**LISTED ENTRIES**

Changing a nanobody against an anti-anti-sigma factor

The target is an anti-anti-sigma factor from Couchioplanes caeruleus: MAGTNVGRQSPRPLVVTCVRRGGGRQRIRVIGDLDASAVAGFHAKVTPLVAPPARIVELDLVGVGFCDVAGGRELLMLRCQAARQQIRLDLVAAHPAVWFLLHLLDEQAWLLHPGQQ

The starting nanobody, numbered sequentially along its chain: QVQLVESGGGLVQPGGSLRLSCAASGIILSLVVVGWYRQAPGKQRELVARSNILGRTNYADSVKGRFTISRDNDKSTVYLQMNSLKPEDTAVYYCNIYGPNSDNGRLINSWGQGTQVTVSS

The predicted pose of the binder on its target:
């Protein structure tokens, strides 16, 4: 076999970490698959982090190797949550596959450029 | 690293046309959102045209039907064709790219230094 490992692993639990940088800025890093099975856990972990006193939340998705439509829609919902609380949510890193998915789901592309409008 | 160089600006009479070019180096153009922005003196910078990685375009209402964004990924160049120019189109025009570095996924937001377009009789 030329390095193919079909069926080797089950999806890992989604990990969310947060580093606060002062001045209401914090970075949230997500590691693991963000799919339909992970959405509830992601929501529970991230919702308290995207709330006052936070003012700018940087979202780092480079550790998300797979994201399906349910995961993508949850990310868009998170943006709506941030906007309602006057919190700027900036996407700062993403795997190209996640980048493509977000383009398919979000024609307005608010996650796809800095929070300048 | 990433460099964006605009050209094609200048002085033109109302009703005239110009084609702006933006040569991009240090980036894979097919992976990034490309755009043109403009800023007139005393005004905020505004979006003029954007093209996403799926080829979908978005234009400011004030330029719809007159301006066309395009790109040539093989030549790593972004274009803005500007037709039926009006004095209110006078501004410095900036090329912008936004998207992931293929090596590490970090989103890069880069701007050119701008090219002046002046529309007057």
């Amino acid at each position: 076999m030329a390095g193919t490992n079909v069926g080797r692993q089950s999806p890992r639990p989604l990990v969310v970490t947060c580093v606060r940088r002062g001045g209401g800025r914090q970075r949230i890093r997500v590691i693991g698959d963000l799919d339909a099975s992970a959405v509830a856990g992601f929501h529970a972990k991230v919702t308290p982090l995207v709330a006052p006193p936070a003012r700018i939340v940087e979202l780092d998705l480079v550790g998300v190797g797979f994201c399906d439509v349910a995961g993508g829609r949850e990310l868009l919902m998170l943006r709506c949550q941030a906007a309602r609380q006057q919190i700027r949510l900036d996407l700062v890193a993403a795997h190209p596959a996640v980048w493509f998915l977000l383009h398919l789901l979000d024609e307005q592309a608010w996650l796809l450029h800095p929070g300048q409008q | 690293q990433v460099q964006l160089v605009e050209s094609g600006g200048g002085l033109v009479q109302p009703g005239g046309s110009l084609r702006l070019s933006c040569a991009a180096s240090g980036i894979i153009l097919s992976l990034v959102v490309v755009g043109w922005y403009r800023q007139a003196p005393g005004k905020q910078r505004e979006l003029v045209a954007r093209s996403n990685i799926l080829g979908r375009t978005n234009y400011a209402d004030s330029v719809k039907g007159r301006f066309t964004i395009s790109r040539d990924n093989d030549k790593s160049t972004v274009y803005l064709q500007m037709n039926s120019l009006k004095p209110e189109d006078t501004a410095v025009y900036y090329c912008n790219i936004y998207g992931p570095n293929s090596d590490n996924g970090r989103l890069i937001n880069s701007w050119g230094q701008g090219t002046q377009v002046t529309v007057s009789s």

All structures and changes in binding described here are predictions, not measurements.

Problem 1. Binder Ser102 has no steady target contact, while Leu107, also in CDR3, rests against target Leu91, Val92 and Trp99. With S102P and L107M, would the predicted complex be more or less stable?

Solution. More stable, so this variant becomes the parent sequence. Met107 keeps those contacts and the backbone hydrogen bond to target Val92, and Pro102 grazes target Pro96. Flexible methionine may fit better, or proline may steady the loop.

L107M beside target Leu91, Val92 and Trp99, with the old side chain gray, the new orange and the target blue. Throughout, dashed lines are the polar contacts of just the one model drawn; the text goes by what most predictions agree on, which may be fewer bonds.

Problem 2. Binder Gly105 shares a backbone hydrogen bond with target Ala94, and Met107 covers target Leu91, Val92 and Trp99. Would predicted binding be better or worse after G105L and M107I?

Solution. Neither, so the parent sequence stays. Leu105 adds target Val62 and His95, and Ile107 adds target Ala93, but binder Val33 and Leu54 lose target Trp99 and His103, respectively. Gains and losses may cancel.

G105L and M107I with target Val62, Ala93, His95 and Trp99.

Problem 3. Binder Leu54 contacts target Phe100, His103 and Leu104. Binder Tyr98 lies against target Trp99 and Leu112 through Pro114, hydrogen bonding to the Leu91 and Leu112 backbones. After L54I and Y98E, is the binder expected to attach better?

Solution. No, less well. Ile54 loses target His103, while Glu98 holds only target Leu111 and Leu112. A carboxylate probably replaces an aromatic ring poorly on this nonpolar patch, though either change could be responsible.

...

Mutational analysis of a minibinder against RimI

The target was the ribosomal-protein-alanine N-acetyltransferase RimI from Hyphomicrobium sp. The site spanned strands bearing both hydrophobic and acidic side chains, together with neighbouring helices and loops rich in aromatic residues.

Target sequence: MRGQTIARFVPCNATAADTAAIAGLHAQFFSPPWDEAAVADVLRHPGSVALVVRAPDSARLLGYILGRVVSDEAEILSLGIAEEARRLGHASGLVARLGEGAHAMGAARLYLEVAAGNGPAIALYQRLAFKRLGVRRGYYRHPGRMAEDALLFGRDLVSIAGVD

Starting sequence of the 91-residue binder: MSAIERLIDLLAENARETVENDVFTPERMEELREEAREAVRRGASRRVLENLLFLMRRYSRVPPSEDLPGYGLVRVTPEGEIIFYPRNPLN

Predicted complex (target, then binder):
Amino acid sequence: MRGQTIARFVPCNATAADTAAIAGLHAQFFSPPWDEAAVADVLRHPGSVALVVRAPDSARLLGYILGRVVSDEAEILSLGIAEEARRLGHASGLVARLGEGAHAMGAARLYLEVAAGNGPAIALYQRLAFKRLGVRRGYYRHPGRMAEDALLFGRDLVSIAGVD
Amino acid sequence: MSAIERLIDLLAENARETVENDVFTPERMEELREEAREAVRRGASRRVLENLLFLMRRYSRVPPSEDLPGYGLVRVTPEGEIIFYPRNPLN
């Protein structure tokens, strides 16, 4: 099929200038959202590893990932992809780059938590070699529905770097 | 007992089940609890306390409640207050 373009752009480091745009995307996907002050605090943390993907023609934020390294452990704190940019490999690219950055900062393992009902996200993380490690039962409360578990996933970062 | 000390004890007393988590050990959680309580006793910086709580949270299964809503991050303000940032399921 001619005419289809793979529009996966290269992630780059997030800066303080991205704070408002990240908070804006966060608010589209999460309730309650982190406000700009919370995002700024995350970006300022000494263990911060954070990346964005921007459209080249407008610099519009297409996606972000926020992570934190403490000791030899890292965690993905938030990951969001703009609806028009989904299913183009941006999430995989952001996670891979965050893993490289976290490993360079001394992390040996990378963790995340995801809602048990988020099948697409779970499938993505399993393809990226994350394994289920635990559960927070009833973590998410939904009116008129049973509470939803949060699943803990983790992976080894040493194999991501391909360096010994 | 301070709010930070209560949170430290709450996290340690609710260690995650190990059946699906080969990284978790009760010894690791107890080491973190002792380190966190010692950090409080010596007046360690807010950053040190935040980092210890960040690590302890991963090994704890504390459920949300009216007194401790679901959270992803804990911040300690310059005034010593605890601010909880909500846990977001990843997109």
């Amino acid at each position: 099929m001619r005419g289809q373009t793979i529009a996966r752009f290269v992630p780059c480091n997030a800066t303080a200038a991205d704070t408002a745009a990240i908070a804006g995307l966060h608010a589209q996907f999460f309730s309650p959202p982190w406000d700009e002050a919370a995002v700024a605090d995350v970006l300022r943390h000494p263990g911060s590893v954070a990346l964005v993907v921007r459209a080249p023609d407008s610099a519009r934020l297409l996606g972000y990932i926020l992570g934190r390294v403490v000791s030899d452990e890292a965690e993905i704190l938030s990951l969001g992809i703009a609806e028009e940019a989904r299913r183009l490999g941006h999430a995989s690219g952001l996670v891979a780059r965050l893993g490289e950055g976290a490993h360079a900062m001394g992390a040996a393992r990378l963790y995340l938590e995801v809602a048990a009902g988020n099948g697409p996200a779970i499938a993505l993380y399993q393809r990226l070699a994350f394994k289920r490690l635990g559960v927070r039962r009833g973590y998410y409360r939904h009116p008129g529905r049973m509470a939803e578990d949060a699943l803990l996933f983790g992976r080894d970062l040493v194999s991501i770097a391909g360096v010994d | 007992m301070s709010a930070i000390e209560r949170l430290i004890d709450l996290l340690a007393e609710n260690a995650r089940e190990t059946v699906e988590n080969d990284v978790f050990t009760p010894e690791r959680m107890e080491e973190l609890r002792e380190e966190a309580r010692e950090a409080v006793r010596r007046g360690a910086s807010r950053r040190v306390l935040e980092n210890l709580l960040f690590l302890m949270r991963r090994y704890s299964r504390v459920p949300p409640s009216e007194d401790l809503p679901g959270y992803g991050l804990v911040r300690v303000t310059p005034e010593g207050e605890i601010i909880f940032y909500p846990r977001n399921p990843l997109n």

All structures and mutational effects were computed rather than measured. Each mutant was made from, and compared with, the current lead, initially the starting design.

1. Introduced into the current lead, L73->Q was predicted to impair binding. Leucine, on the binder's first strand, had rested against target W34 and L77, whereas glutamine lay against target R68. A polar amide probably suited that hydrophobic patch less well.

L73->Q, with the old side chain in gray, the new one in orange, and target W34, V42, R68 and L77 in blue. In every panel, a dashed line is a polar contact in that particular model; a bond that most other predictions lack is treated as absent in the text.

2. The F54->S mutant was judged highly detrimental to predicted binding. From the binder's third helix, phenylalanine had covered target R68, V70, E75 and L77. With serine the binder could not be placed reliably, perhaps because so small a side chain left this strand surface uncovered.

**TASK OBJECTIVE**
Copy each line above that contains the word "nanobody".

**ANSWER SPACE**
Changing a nanobody against an anti-anti-sigma factor
The starting nanobody, numbered sequentially along its chain: QVQLVESGGGLVQPGGSLRLSCAASGIILSLVVVGWYRQAPGKQRELVARSNILGRTNYADSVKGRFTISRDNDKSTVYLQMNSLKPEDTAVYYCNIYGPNSDNGRLINSWGQGTQVTVSS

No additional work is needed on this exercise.